• _Entries taken from a collection_:

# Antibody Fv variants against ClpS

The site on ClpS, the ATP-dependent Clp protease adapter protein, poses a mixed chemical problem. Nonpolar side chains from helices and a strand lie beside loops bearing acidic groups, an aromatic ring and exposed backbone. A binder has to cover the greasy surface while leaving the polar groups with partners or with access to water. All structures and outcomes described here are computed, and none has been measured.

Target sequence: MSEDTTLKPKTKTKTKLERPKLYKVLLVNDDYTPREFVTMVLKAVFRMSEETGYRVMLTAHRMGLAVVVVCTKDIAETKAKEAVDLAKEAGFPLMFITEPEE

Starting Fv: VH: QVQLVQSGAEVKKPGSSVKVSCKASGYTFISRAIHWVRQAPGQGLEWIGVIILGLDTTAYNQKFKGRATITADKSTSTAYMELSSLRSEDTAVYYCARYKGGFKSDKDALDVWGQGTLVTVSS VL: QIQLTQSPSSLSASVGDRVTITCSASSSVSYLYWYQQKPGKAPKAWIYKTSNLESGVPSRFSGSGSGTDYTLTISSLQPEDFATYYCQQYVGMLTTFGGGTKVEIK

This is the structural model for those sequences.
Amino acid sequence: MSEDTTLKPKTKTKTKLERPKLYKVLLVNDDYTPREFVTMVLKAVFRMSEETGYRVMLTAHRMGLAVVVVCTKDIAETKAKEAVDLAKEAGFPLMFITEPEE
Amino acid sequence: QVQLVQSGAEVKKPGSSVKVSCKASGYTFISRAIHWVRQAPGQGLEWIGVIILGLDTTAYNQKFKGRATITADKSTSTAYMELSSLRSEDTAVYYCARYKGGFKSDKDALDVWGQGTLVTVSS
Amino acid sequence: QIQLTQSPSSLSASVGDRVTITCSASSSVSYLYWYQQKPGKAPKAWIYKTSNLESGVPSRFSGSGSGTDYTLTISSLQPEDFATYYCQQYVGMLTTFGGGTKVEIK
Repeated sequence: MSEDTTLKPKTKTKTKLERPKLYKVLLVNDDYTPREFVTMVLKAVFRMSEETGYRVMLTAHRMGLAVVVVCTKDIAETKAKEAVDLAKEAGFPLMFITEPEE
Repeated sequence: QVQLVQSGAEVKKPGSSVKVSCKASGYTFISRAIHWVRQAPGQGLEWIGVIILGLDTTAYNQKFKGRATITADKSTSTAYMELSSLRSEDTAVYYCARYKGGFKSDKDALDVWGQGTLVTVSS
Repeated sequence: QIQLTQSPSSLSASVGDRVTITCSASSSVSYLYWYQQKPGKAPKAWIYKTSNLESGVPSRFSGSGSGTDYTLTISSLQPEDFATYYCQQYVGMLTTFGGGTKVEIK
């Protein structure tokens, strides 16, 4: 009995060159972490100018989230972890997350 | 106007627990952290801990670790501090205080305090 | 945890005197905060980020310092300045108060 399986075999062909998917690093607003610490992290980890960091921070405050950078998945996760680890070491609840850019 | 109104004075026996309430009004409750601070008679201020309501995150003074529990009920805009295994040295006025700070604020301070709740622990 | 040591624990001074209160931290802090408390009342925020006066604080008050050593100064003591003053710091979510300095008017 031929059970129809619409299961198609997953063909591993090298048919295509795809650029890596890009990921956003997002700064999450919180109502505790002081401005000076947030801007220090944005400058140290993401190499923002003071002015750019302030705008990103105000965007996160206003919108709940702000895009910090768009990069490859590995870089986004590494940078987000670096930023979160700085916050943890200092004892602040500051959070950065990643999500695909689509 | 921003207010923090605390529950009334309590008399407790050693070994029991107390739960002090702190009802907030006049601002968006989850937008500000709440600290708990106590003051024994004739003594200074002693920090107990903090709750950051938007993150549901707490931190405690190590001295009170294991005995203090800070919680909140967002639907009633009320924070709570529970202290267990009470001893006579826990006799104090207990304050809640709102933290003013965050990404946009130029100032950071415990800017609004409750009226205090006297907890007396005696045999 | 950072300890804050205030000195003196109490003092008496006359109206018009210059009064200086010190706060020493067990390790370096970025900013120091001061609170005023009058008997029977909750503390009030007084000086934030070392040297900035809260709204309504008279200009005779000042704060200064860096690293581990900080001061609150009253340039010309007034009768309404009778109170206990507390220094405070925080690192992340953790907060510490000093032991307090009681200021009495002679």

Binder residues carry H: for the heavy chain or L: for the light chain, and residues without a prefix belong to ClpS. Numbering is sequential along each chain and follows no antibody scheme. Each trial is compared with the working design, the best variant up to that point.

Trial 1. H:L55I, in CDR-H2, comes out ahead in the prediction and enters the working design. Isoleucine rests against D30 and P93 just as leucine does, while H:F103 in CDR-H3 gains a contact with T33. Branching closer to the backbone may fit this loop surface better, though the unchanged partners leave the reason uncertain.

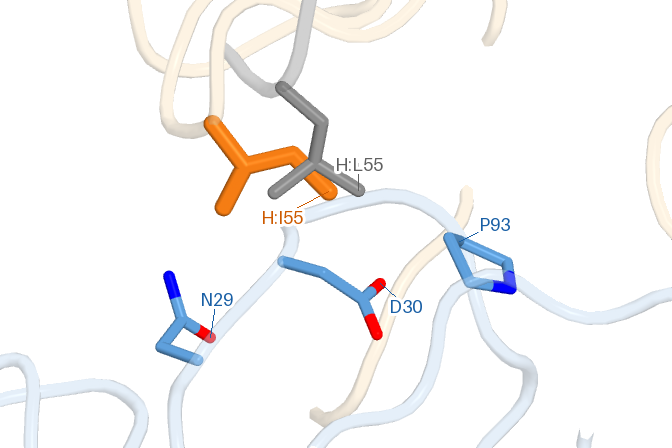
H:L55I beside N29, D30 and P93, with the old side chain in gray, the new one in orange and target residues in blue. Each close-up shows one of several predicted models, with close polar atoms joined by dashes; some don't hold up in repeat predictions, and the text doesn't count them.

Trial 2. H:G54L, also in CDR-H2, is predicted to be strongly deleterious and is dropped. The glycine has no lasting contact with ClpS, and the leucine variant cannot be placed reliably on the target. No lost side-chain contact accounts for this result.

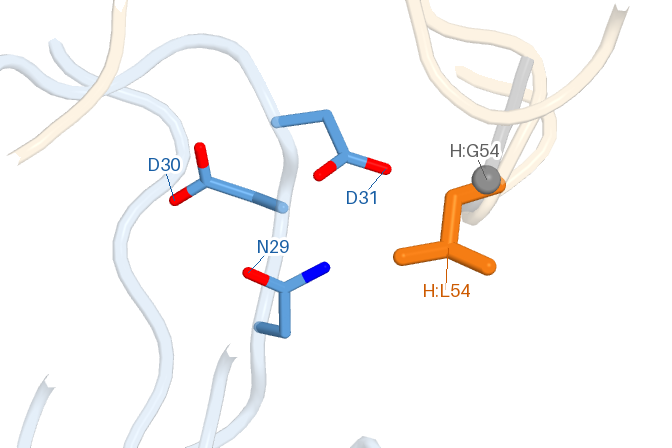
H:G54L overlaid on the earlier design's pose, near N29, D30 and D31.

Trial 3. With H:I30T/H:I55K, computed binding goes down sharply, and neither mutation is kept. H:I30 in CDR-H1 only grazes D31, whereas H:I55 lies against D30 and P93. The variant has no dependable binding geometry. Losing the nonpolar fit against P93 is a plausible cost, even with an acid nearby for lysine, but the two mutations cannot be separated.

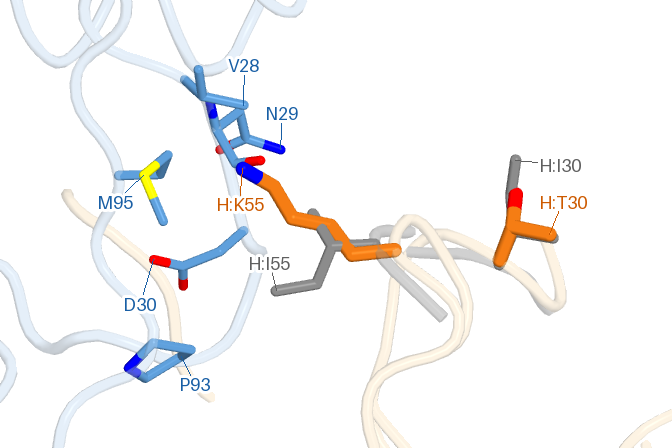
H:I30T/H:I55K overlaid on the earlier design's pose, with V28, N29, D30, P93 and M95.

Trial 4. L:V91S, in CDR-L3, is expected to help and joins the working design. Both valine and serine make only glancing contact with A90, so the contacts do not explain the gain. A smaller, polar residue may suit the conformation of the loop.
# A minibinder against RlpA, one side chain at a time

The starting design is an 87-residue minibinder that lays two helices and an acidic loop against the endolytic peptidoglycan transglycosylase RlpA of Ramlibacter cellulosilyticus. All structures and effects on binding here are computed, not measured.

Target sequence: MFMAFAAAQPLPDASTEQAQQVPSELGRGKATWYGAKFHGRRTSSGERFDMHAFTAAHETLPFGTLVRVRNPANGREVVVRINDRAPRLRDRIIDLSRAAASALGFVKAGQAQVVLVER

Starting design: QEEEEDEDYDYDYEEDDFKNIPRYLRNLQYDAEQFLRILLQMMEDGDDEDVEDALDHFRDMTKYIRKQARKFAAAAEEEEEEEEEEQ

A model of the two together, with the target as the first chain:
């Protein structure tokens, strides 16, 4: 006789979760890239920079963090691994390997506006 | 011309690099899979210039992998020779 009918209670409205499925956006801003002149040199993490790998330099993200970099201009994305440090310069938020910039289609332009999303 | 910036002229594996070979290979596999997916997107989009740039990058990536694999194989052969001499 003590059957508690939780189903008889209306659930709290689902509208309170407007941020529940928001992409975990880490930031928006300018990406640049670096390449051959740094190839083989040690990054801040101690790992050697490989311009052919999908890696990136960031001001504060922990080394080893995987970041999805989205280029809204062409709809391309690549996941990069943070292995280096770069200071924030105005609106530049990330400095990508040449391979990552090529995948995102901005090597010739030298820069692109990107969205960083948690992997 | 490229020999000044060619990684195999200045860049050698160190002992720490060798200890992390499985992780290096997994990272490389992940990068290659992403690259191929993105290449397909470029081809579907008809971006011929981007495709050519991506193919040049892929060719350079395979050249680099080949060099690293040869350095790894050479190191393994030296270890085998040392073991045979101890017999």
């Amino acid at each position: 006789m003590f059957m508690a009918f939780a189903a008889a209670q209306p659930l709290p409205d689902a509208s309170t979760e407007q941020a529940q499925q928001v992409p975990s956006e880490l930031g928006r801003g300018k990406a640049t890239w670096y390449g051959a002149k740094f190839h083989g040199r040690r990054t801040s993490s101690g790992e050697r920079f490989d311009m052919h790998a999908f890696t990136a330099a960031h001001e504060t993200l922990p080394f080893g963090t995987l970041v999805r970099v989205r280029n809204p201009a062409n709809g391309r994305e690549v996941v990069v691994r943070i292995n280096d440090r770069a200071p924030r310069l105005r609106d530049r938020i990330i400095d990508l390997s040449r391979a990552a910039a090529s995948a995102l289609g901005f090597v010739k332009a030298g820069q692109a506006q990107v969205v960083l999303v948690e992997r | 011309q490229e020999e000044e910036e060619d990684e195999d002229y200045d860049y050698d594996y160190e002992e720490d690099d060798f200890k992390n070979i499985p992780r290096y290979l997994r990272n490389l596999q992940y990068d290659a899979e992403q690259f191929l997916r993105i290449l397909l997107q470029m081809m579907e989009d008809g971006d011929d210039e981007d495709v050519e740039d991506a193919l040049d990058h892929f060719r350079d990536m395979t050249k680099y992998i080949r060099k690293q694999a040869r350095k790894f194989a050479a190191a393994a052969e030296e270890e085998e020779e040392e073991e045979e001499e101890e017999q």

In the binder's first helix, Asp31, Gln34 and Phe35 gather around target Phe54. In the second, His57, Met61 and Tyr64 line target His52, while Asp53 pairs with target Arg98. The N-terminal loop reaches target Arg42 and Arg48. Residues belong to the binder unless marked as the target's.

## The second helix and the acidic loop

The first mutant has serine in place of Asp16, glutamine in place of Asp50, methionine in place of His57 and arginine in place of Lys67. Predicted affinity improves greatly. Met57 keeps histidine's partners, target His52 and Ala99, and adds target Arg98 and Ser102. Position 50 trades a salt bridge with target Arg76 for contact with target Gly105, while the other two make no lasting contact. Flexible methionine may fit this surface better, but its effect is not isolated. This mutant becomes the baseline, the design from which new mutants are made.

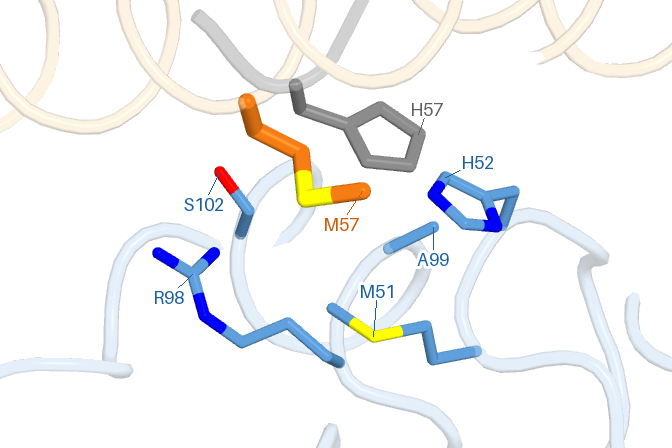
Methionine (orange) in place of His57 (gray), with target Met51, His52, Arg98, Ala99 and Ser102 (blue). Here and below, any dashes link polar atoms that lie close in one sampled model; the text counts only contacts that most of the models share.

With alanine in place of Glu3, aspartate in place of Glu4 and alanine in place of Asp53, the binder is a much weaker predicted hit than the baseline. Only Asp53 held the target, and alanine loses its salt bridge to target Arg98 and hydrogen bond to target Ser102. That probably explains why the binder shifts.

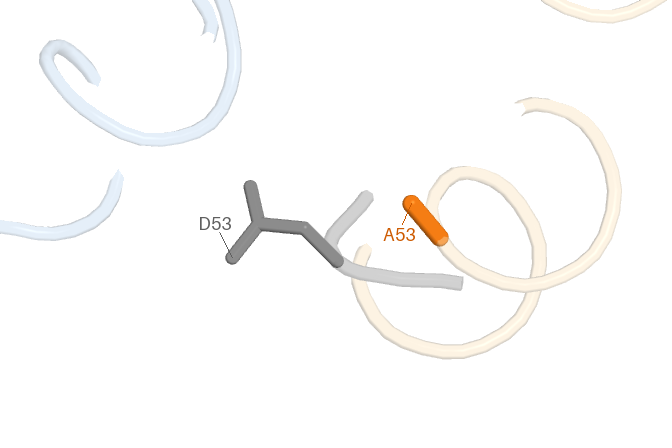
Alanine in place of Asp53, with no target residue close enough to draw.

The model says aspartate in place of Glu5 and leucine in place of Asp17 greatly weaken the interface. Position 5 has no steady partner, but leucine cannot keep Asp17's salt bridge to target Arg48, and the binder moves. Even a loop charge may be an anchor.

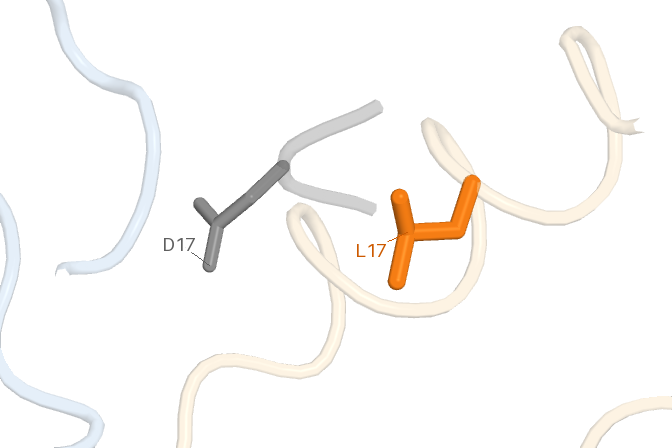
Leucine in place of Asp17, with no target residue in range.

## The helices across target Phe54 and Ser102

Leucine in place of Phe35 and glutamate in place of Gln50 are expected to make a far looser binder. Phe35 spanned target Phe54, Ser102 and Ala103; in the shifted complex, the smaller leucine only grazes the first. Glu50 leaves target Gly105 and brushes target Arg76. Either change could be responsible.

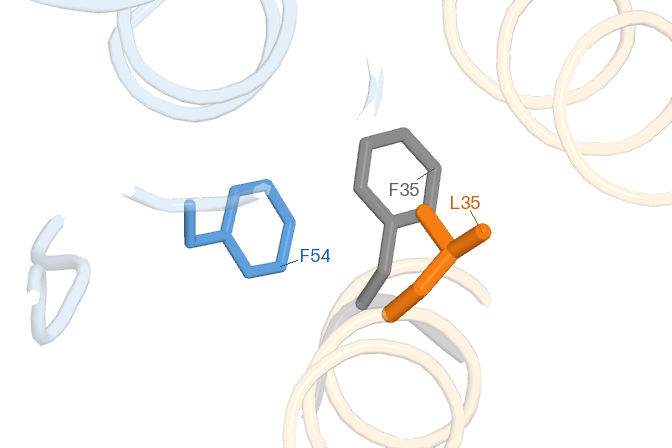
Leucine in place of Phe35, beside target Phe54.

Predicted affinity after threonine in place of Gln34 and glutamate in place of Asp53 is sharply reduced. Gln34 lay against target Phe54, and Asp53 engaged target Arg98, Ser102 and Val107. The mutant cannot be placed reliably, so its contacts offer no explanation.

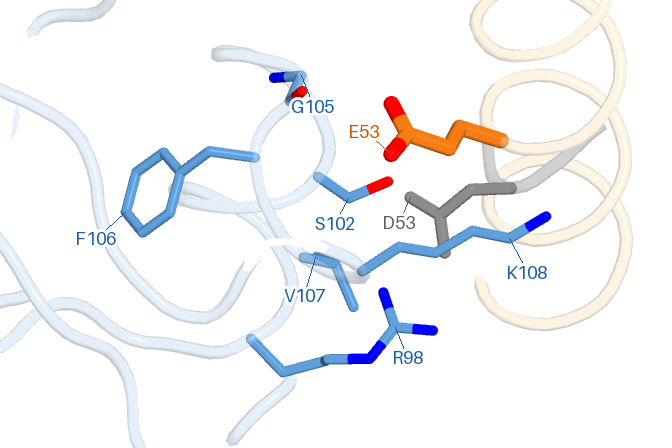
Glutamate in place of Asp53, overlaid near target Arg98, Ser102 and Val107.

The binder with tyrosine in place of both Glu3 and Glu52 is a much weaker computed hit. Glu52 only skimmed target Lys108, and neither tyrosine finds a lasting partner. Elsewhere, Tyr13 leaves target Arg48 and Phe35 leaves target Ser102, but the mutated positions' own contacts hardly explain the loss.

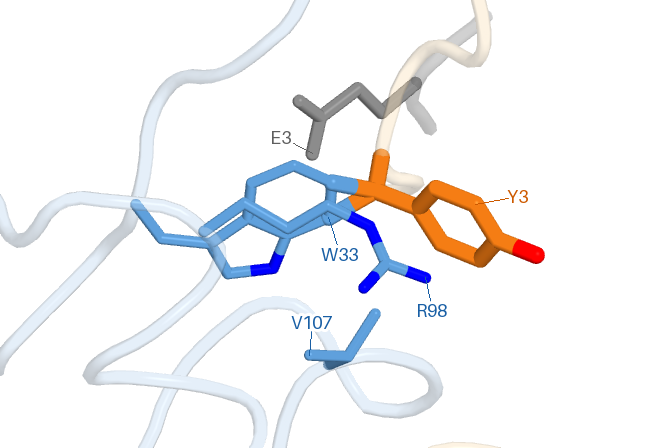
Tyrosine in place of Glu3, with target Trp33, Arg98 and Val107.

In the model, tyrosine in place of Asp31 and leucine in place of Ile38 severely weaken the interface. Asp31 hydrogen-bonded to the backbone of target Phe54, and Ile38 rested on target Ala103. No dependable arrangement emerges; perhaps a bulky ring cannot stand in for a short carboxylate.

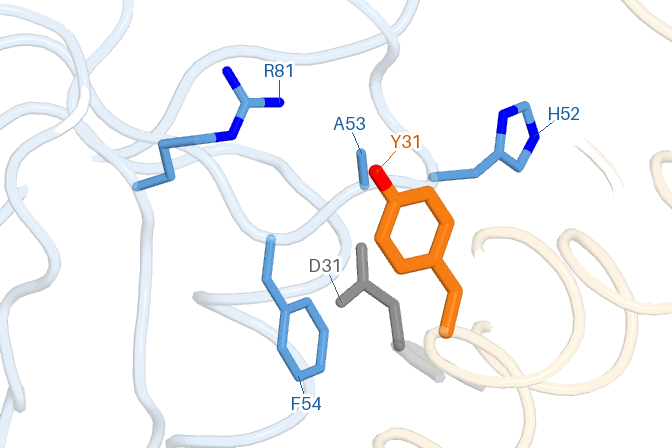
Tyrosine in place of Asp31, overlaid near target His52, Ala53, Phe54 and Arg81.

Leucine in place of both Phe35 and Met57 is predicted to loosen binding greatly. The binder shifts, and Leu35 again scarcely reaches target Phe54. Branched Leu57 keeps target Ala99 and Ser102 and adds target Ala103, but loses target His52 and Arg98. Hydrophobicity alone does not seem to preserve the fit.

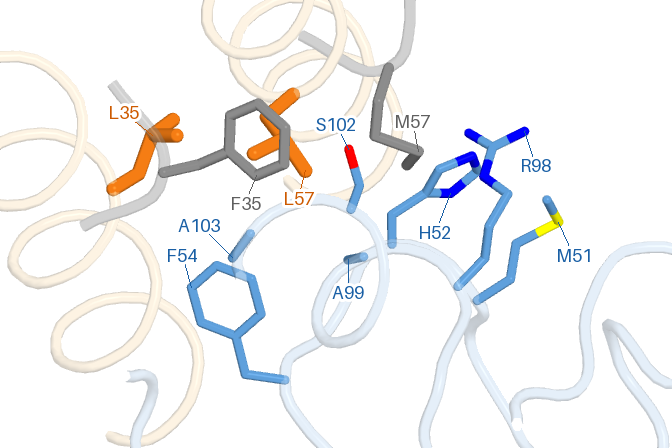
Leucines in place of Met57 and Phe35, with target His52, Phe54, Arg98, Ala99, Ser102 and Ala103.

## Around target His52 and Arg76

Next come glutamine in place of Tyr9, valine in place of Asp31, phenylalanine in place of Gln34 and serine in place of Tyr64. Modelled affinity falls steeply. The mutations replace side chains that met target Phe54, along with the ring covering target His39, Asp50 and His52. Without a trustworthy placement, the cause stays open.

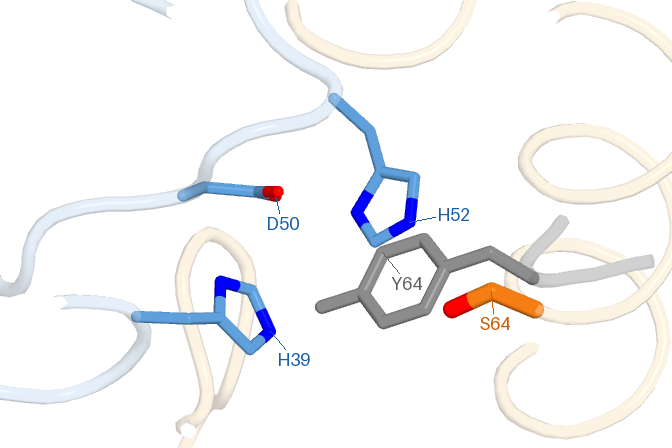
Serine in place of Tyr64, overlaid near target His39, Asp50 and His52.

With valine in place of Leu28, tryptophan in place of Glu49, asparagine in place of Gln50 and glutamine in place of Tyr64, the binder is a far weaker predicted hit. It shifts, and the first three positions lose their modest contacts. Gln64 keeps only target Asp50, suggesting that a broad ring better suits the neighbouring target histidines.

• _THE TASK_:
In the records above, count the lines holding the word "minibinder"; give only that number.

• _WRITTEN REPLY_:
2